THE TASK
Which lines of the data below hold "ClpS"? Copy each of them.

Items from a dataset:

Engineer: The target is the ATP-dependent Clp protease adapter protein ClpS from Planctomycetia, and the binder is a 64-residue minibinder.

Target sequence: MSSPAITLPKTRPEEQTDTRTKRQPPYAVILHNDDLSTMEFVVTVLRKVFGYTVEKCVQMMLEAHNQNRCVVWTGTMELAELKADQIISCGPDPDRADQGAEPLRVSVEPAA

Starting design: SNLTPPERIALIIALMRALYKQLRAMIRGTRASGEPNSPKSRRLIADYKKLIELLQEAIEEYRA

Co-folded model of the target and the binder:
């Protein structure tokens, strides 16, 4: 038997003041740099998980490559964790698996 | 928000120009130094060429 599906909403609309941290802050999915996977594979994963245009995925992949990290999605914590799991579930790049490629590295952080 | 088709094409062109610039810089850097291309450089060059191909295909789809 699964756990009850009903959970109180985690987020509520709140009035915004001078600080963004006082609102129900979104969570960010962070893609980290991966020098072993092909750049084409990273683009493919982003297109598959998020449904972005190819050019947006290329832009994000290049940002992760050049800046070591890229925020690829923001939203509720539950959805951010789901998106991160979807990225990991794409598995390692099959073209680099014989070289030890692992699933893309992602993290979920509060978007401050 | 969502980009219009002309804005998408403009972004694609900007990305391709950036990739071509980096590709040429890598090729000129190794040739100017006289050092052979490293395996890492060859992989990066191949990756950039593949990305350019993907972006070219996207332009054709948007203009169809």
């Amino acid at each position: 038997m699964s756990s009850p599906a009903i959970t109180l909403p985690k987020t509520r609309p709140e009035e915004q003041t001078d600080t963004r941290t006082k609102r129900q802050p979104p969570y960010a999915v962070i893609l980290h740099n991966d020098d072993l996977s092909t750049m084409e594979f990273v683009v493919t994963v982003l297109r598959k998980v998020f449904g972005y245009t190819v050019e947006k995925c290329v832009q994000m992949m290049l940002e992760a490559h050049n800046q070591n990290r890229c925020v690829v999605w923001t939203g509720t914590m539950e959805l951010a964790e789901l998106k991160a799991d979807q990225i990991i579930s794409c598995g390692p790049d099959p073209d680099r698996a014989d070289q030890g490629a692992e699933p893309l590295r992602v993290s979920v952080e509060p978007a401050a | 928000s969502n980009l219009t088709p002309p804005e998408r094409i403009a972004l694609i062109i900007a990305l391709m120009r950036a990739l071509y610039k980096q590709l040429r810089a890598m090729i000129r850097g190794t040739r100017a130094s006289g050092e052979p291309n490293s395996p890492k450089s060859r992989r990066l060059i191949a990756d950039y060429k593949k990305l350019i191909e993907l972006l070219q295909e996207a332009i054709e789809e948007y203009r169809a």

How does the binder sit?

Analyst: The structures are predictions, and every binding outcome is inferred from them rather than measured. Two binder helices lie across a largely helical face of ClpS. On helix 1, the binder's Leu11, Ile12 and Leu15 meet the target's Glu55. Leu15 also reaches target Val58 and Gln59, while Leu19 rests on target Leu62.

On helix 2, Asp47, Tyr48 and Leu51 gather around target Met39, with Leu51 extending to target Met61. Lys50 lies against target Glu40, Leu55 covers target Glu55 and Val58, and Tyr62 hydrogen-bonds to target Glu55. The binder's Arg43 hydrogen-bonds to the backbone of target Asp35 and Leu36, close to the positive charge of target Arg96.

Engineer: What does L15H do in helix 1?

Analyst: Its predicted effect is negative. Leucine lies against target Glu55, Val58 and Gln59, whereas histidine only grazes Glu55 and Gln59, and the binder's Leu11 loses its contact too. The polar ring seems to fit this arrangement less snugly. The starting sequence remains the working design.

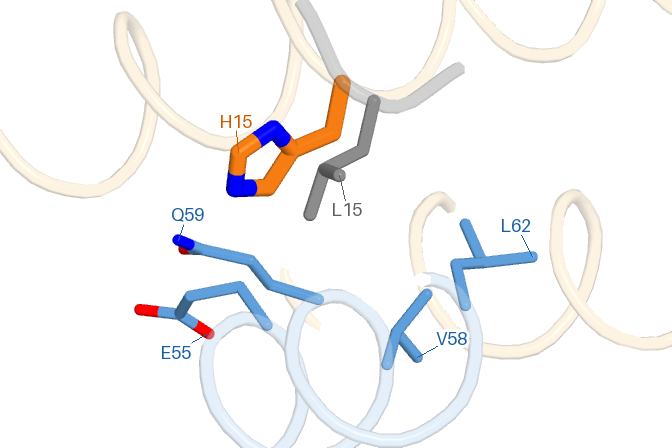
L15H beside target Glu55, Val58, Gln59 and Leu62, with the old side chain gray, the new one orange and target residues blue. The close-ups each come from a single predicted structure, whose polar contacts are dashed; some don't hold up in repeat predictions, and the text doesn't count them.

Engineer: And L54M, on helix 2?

RESPONSE TO THE TASK
Engineer: The target is the ATP-dependent Clp protease adapter protein ClpS from Planctomycetia, and the binder is a 64-residue minibinder.
Analyst: The structures are predictions, and every binding outcome is inferred from them rather than measured. Two binder helices lie across a largely helical face of ClpS. On helix 1, the binder's Leu11, Ile12 and Leu15 meet the target's Glu55. Leu15 also reaches target Val58 and Gln59, while Leu19 rests on target Leu62.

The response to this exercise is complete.